(Items listed in a dataset)
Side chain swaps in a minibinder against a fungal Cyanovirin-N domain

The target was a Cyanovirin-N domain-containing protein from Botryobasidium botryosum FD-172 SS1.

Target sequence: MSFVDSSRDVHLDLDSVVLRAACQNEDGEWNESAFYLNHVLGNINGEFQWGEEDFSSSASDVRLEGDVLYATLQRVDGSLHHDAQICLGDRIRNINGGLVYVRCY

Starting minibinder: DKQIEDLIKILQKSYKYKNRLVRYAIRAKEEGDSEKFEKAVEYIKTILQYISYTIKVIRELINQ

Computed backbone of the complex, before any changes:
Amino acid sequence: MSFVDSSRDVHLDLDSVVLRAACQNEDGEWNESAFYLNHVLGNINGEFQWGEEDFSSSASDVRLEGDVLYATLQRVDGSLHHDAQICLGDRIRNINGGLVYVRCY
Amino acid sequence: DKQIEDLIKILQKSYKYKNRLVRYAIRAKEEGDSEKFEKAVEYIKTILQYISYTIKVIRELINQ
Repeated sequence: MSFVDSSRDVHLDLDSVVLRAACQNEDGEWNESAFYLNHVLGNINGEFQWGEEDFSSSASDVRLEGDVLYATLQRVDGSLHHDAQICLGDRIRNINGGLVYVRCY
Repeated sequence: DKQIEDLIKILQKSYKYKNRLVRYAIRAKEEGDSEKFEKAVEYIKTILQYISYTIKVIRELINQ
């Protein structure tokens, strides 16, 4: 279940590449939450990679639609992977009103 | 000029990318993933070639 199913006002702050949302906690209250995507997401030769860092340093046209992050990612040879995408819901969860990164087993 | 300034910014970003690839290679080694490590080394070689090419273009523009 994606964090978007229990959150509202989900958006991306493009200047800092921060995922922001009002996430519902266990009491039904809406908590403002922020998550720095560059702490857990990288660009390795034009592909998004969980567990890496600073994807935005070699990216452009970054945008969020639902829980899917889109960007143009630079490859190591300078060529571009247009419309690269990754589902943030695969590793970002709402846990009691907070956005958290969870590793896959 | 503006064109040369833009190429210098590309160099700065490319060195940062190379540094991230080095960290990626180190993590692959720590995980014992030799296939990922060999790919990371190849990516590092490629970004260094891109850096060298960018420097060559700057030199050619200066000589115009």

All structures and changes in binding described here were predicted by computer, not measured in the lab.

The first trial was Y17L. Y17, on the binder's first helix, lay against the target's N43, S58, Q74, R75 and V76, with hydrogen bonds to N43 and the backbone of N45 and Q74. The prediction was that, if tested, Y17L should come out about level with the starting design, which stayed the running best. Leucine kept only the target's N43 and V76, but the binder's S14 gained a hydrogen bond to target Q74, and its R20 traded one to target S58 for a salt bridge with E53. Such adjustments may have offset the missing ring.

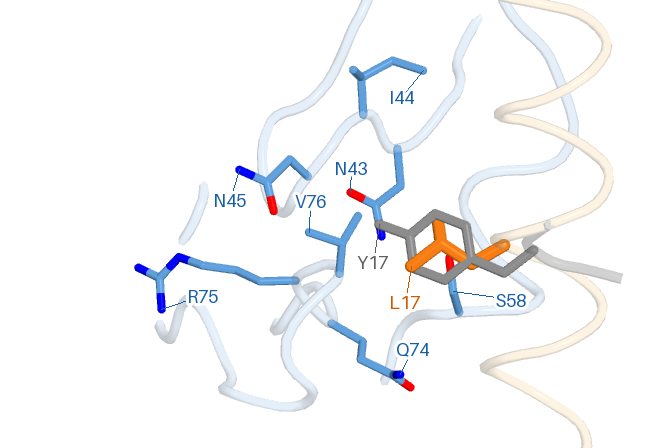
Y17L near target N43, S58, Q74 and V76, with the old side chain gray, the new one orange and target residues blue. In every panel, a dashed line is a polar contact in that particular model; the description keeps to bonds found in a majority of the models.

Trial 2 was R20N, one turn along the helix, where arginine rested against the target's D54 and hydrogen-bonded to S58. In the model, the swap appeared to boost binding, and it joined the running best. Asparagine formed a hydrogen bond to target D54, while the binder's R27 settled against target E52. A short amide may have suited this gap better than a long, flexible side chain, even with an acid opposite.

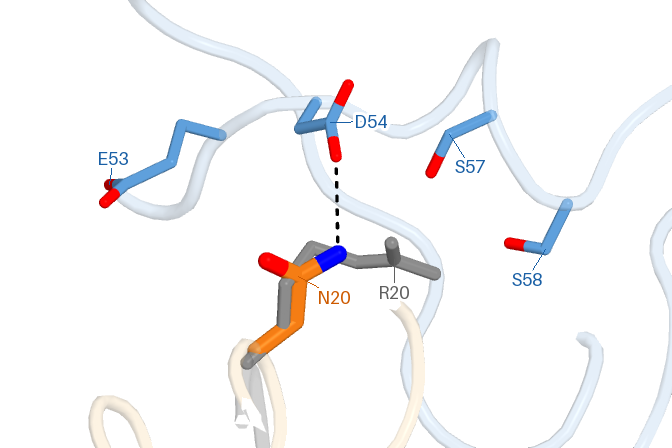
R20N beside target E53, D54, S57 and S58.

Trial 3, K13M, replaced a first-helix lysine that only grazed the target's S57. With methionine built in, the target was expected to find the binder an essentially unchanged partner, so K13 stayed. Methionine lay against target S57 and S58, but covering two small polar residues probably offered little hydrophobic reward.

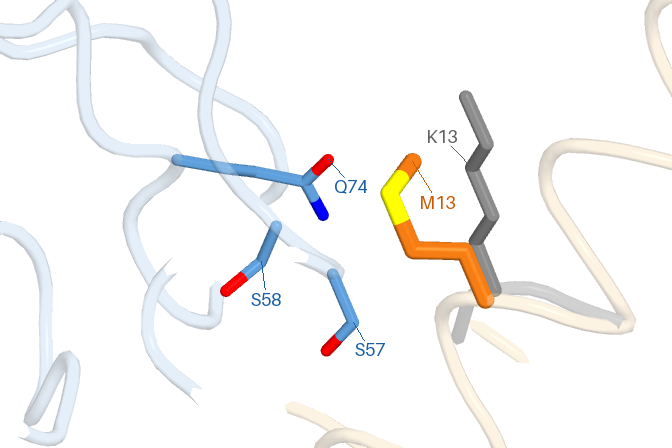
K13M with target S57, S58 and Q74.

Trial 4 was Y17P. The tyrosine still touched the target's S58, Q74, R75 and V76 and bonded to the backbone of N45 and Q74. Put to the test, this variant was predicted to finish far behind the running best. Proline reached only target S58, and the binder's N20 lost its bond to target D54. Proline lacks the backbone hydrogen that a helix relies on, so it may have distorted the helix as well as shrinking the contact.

Assigned task: Check every line of the data for the word "bonds". The response is the count alone.

Output below: 2